"Até mesmo o silêncio é um texto."

sexta-feira, 19 de fevereiro de 2021

Anger.

And there is hatred. It is still unclear towards who or what. It is as though you were a little toddler who is missing the toy you had seconds ago. You hate something you can't even exactly point at. You hate her. You hate her actions. You hate the situation. You hate yourself. 

You push away the feeling of rejection and hopelessness and cover it up with a nice level of anger.

It is easy to look down on everything that made you feel so irrelevant, that made you feel worthless. It is easy to have it under your feet to step on, to despise, to show disgust. Your thoughts are enrage with rethorical questions:

How could she let herself out with the first bloke she crossed paths with?

How could she let herself go out amisdt a pandemic?

How could she say she had used you so easily, so coldhearted?

How could she talk about future boyfriends coming in her (your both) apartment?

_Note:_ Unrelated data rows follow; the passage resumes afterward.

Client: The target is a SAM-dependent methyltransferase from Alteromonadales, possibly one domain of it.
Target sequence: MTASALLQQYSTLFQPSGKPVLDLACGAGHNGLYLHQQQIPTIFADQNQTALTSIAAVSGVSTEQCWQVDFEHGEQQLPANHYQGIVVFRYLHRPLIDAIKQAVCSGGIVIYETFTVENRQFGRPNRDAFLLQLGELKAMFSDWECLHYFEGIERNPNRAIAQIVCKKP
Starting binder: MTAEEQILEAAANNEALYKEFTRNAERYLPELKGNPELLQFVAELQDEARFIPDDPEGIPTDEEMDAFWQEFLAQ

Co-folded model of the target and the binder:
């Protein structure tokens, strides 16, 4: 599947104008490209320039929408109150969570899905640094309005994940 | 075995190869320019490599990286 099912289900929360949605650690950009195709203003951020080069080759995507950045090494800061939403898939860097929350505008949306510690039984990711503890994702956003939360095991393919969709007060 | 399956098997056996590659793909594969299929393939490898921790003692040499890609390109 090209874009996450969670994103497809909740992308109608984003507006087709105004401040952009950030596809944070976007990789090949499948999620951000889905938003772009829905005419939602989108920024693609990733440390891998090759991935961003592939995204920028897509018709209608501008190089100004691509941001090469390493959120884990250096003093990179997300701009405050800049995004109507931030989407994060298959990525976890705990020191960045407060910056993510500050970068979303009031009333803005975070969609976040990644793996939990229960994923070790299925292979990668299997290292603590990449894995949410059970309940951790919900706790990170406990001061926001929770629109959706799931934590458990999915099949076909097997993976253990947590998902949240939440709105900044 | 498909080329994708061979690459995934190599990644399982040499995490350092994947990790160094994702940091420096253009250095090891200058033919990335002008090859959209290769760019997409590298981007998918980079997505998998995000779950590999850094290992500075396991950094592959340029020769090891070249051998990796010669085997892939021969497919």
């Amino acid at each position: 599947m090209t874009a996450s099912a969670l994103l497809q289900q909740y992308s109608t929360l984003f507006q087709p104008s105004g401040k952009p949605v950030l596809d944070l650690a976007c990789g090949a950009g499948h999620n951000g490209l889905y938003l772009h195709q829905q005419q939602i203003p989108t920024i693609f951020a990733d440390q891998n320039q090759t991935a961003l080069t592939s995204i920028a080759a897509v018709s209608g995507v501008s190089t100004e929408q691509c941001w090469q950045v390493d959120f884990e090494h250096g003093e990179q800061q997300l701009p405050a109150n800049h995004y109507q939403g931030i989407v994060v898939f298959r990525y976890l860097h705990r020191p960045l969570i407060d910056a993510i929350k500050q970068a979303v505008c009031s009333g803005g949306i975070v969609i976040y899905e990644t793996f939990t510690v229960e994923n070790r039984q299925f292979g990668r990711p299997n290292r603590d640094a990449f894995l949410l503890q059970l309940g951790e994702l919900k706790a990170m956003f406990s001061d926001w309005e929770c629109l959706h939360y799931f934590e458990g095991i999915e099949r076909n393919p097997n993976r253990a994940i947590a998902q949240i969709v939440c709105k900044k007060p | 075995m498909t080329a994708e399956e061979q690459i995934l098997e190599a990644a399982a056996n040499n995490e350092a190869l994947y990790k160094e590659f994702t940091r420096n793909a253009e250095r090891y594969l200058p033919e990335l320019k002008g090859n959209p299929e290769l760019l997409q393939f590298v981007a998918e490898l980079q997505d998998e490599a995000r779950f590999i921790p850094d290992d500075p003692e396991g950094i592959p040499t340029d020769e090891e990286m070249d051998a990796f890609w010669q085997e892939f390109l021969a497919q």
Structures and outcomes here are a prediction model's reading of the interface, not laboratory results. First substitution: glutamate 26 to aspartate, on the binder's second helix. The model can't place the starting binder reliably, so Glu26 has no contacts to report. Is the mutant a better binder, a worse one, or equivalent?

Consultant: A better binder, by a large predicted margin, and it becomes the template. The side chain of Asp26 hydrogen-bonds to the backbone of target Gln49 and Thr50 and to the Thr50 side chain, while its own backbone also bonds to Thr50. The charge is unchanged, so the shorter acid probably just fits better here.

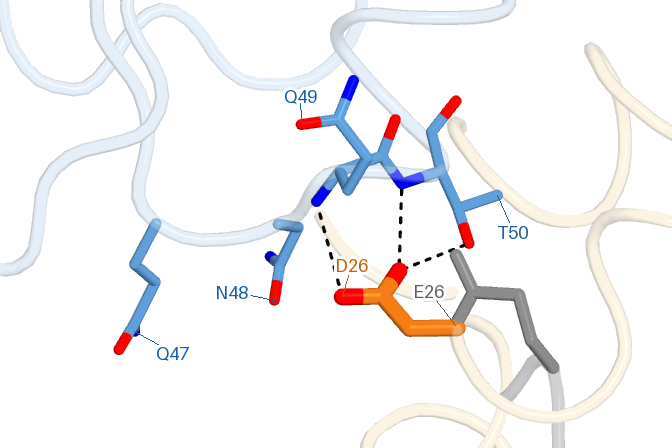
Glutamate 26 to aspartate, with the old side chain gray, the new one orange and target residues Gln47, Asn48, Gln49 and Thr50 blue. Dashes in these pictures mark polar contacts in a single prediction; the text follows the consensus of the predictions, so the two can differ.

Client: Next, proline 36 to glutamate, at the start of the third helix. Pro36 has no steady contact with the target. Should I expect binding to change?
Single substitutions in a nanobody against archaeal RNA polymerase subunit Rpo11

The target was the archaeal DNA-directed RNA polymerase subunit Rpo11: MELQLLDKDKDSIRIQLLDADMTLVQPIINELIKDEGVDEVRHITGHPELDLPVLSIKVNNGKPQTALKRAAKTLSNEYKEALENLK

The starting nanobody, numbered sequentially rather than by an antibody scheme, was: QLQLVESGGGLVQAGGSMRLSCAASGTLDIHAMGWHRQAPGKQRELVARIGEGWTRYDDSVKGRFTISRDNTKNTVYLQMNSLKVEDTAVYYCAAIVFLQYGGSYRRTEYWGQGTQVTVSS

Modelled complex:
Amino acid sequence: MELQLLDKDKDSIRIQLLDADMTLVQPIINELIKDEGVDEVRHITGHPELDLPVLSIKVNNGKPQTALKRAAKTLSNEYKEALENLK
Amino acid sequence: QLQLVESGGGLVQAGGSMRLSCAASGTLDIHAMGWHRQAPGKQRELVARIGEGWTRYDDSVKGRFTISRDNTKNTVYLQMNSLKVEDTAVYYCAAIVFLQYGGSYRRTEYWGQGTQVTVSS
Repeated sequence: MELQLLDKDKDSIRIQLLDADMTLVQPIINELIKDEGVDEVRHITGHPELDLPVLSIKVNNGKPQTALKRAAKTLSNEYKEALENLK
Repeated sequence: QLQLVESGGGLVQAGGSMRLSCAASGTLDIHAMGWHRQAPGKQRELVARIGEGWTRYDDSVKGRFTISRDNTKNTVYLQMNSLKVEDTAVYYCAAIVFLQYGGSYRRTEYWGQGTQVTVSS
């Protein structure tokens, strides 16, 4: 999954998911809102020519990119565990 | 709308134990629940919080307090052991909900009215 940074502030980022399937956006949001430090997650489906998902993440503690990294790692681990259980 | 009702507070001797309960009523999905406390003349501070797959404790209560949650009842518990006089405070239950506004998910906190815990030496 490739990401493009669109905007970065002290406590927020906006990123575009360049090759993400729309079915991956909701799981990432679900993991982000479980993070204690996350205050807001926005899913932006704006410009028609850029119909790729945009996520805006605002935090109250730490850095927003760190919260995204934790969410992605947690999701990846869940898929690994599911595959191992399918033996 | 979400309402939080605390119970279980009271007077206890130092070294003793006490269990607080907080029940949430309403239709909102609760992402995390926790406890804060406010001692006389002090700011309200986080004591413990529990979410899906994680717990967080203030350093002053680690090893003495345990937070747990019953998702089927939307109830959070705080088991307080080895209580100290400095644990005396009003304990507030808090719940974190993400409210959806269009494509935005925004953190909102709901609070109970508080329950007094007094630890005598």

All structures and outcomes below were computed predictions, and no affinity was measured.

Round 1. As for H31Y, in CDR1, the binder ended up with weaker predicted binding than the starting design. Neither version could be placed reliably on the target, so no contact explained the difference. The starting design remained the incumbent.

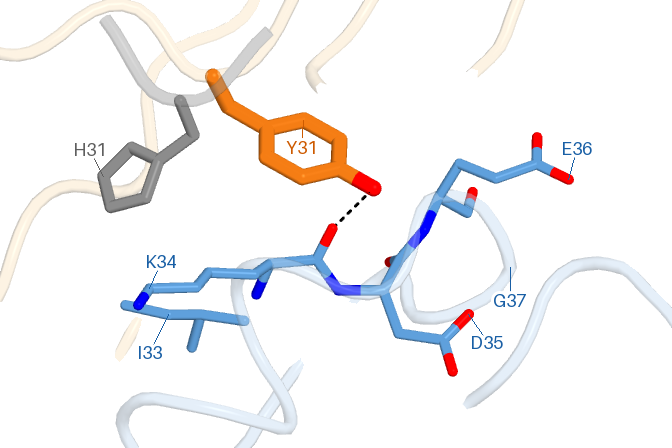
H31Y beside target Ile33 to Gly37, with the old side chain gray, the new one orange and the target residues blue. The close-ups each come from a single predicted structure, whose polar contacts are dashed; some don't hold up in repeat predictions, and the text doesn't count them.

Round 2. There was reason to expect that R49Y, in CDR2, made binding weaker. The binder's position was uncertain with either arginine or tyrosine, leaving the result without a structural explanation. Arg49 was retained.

How could she be influenced and manipulated by workplace gossip and start to despise you for being different like everyone else?

How could she leave you when you needed her the most?

Well, it figures.

And yet, back there, in the crude mind there is a little sarcastic lad looking at you like "you know this is completely irrelevant". He enjoys torturing you: "you know if she calls, you'll be right there". This sad little man is right, but that only makes you hate him, too. He makes you feel the same piece of shite like everything else that is going on and you push him out to stop the nuisance.

You keep hating her and her going outs and her flerting and her texting random internet loosers. You hate it so much you begin to cry. Anger grows tall and, surprisingly-but-not-that-much, it crumbles into bitterness, into bits of resentment and fear of the truth.

Now you cry like the baby who hasn't been fed his emotional milk.